Could I gently nudge this thread back towards my original question, namely how pax can get better info when something goes wrong besides the cliché of "operational reasons" ?
Many of you have your own war stories, but some people have less time than others to read everything, and maybe best if everyone tries to stick to the subject of the thread ? On a radio, everyone likes a strong signal:noise ratio.

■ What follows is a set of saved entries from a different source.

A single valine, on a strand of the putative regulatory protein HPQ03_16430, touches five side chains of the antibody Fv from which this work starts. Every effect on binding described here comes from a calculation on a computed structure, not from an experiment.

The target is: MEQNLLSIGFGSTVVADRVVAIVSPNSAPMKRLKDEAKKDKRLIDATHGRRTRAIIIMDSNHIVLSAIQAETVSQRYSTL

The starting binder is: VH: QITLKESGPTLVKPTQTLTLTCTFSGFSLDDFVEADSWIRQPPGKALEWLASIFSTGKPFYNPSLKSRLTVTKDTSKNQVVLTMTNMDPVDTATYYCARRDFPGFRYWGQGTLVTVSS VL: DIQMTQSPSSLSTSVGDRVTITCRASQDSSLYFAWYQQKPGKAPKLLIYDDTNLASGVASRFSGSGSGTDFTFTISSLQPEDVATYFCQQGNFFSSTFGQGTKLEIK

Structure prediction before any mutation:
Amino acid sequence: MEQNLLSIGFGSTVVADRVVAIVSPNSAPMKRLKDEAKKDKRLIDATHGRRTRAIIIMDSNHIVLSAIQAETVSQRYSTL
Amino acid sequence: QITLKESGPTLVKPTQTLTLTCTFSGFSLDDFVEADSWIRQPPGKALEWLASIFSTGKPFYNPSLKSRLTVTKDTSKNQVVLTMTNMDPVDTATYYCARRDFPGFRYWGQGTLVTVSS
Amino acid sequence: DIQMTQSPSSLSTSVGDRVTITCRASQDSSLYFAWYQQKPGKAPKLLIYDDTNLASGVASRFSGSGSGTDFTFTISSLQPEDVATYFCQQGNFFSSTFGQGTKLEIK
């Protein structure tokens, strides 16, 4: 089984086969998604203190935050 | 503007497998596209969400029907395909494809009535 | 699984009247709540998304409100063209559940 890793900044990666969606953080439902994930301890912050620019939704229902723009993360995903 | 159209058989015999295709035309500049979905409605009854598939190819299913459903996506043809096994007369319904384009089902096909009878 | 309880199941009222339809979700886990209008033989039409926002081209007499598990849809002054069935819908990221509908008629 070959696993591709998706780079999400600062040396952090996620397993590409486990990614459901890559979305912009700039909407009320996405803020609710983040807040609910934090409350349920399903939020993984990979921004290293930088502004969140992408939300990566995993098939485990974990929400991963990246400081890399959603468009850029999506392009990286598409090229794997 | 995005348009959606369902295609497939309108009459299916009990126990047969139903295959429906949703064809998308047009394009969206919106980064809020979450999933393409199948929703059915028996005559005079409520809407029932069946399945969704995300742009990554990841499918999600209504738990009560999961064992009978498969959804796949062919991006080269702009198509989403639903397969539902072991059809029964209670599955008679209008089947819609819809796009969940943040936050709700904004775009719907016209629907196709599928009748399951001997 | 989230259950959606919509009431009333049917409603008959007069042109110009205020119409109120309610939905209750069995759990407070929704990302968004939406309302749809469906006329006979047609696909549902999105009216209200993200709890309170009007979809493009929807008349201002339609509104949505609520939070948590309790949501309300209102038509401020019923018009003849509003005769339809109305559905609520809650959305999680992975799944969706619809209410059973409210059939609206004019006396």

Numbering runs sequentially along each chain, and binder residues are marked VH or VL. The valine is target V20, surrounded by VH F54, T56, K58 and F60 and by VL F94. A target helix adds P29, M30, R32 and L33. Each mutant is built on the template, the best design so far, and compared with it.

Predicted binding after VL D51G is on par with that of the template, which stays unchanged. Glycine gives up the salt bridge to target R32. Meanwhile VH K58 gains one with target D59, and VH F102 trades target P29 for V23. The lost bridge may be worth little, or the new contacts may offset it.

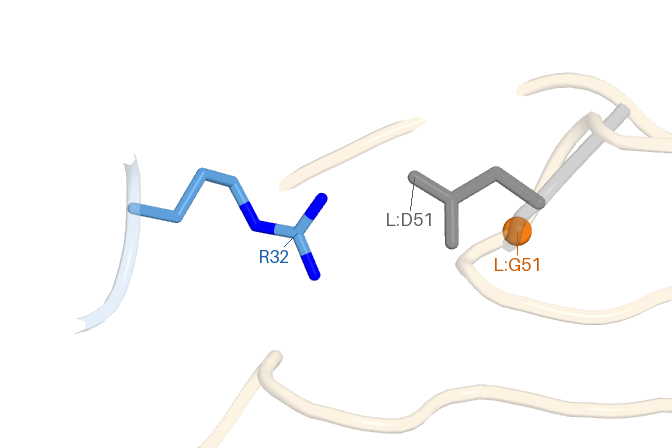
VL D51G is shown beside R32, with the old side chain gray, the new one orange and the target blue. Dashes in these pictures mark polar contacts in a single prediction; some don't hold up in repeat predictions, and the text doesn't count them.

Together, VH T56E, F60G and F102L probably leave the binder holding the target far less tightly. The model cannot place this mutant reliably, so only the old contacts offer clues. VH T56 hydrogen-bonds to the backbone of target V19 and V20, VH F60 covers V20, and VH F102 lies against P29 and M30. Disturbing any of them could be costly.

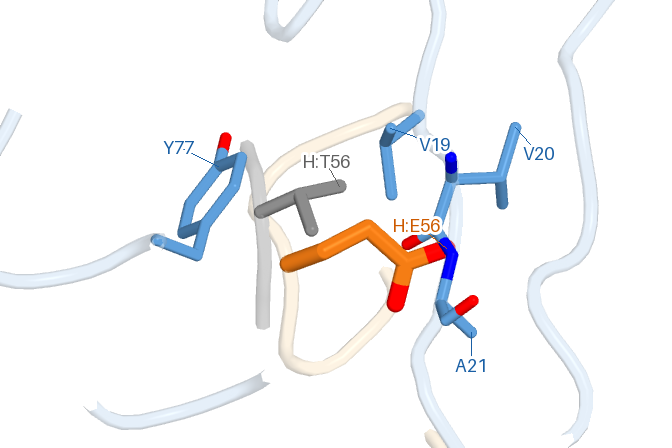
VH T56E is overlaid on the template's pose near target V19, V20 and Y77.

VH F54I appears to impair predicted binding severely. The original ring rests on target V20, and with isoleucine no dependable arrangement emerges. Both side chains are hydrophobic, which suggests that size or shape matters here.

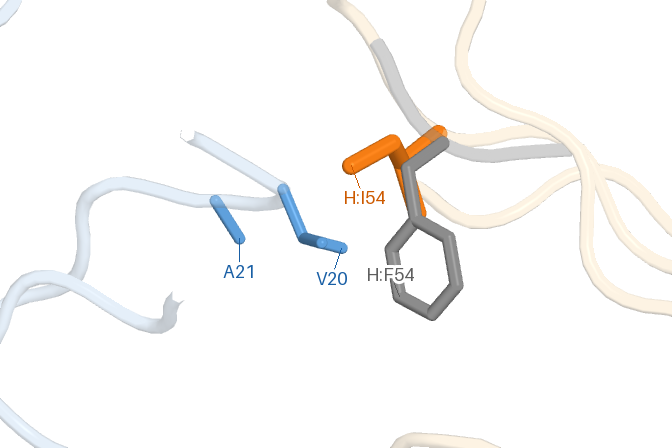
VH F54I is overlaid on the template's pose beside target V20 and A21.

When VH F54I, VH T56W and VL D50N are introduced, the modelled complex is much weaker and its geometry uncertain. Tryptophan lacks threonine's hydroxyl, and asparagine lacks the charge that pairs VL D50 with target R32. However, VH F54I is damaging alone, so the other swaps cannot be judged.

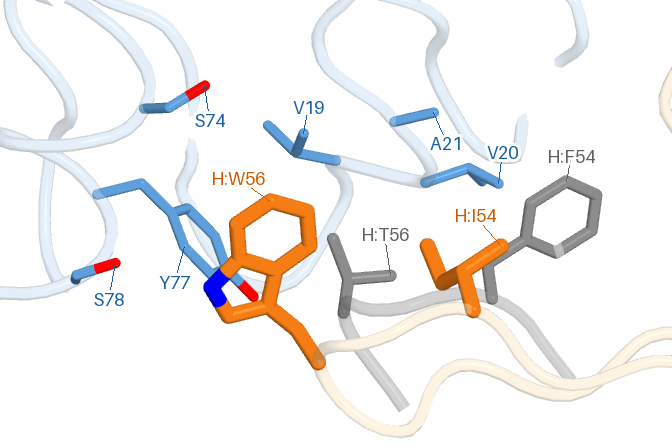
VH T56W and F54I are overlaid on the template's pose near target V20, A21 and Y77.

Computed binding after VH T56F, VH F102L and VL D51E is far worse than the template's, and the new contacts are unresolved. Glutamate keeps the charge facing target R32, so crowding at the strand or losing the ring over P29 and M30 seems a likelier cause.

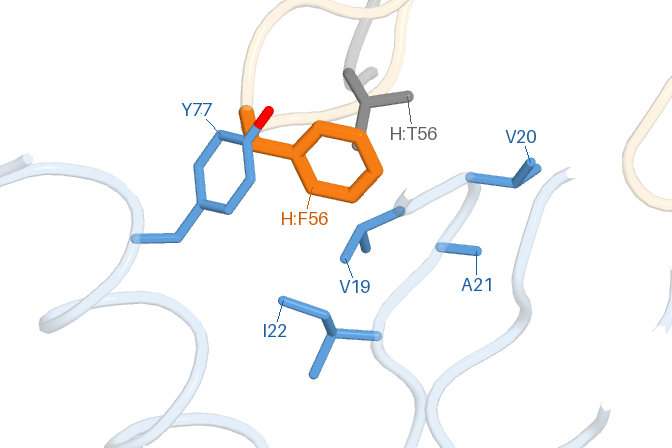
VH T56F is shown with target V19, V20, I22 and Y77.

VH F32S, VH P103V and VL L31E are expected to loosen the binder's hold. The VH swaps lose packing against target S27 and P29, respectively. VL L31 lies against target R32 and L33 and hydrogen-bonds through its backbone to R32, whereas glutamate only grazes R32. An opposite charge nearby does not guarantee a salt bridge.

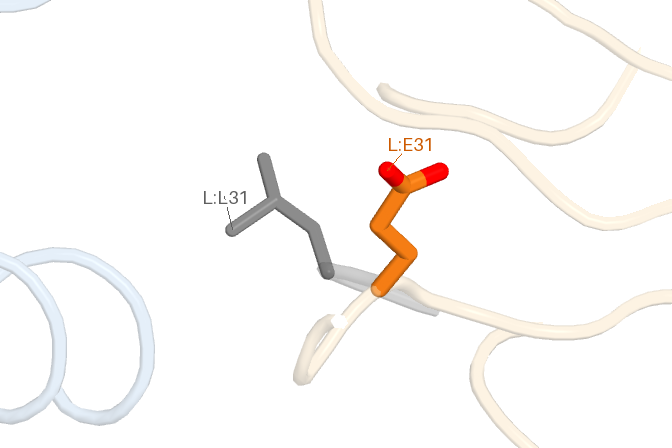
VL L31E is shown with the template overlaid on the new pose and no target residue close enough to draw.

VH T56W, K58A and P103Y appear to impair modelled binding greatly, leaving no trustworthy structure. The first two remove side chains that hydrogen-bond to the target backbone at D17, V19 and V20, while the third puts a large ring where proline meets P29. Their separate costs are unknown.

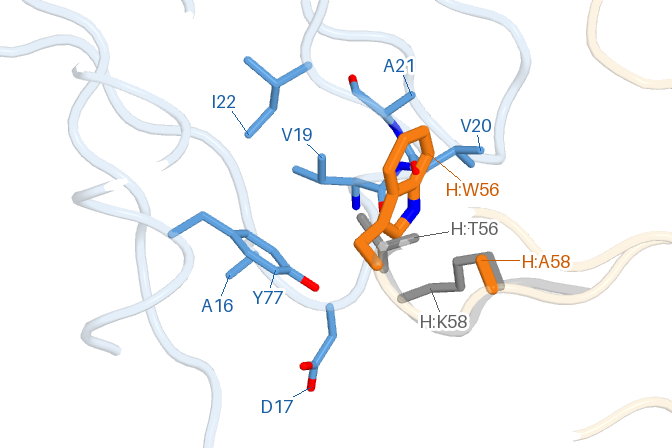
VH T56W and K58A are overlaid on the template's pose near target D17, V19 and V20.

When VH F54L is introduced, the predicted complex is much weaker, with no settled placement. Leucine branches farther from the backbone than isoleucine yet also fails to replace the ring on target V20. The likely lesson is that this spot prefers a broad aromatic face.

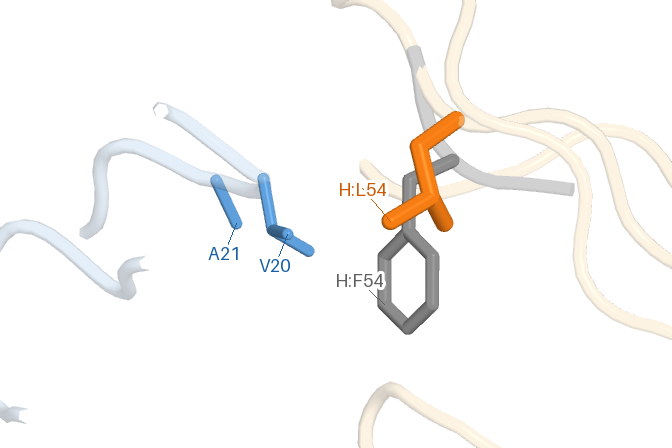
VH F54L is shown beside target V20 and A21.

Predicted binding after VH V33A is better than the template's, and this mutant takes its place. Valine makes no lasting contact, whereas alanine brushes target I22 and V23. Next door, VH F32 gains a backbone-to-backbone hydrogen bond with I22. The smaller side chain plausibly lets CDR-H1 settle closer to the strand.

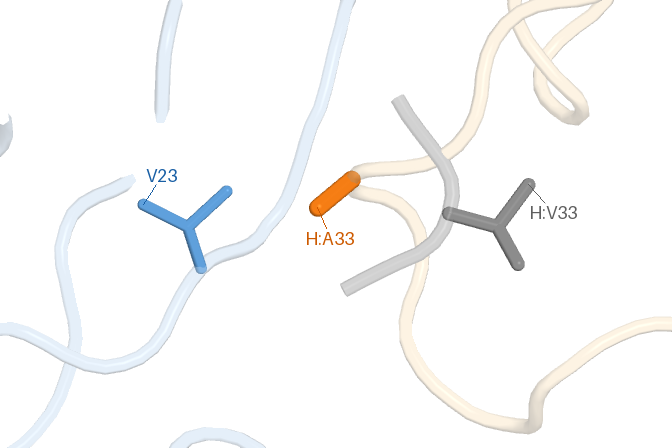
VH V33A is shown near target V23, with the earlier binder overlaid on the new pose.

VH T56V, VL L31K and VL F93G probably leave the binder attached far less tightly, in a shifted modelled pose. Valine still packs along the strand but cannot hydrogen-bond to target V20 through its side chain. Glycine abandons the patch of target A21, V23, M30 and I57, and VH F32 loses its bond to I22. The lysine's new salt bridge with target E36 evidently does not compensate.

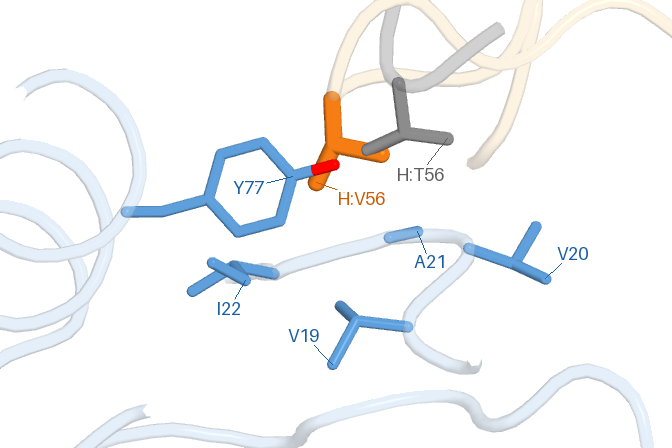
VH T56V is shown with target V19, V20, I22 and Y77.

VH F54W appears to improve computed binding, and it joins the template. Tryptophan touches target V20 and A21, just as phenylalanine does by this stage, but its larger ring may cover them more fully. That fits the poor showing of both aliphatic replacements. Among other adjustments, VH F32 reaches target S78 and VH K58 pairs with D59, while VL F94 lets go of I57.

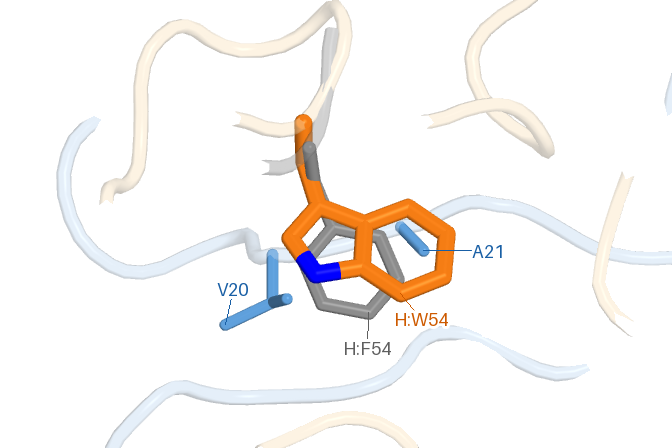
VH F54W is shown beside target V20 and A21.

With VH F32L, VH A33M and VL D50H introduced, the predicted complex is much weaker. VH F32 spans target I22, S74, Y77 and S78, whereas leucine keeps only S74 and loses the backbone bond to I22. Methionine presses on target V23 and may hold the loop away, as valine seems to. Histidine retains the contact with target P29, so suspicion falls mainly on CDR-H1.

It's certainly possible to have a general war-story discussion... but maybe best to have its own separate thread
I have explained in a previous post why I gave up very early on trying to explain the 'real' reasons for delays to pax. It simply takes you into an endless series of questions, which invariably leads to a dispute and this is why so little information is disseminated to pax. Many of them suddenly turn into operations gurus who 'know' far more than you about how airline operations work. Anyone who has ever worked in ops/dispatch will testify to this. As I posted earlier, there can be 100 reasons for a flight delay. The one the dispatcher doesn't want to see is number 31, because this invariably leads - at best - to a meeting without coffee with the ops manager. Dispatchers are busy people and there is rarely time to interact with passengers. There's always another flight waiting to be dispatched. Try working in an ops room when there are several delayed flights due to ATC, weather, etc., or worse still, diversions. Dealing with the phones, the radio and monitoring the screens for activity, is like, as one of my former colleagues put it, 'Being a one-armed paperhanger.'

With regard to FR 24 as a source of reliable information, my experience is less than stellar. In one airport where I worked, we had FR 24 on a large screen in the ops room, basically in order to know in what sequence the flights were arriving. On several occasions, the registrations of the aircraft turned out to be different from those on the screen. Invariably, the departure signal had posted the correct registration and flight number, but it did lead to confusion, not something you need when the LCCs have minimum turnaround times. The reasons for this were never determined afaik, despite discussions with the flight deck and airline ops. When I occasionally dip into FR 24 nowadays, I still see errors in the information provided, so, on a personal level at least, I am not convinced that it is a totally reliable source of information.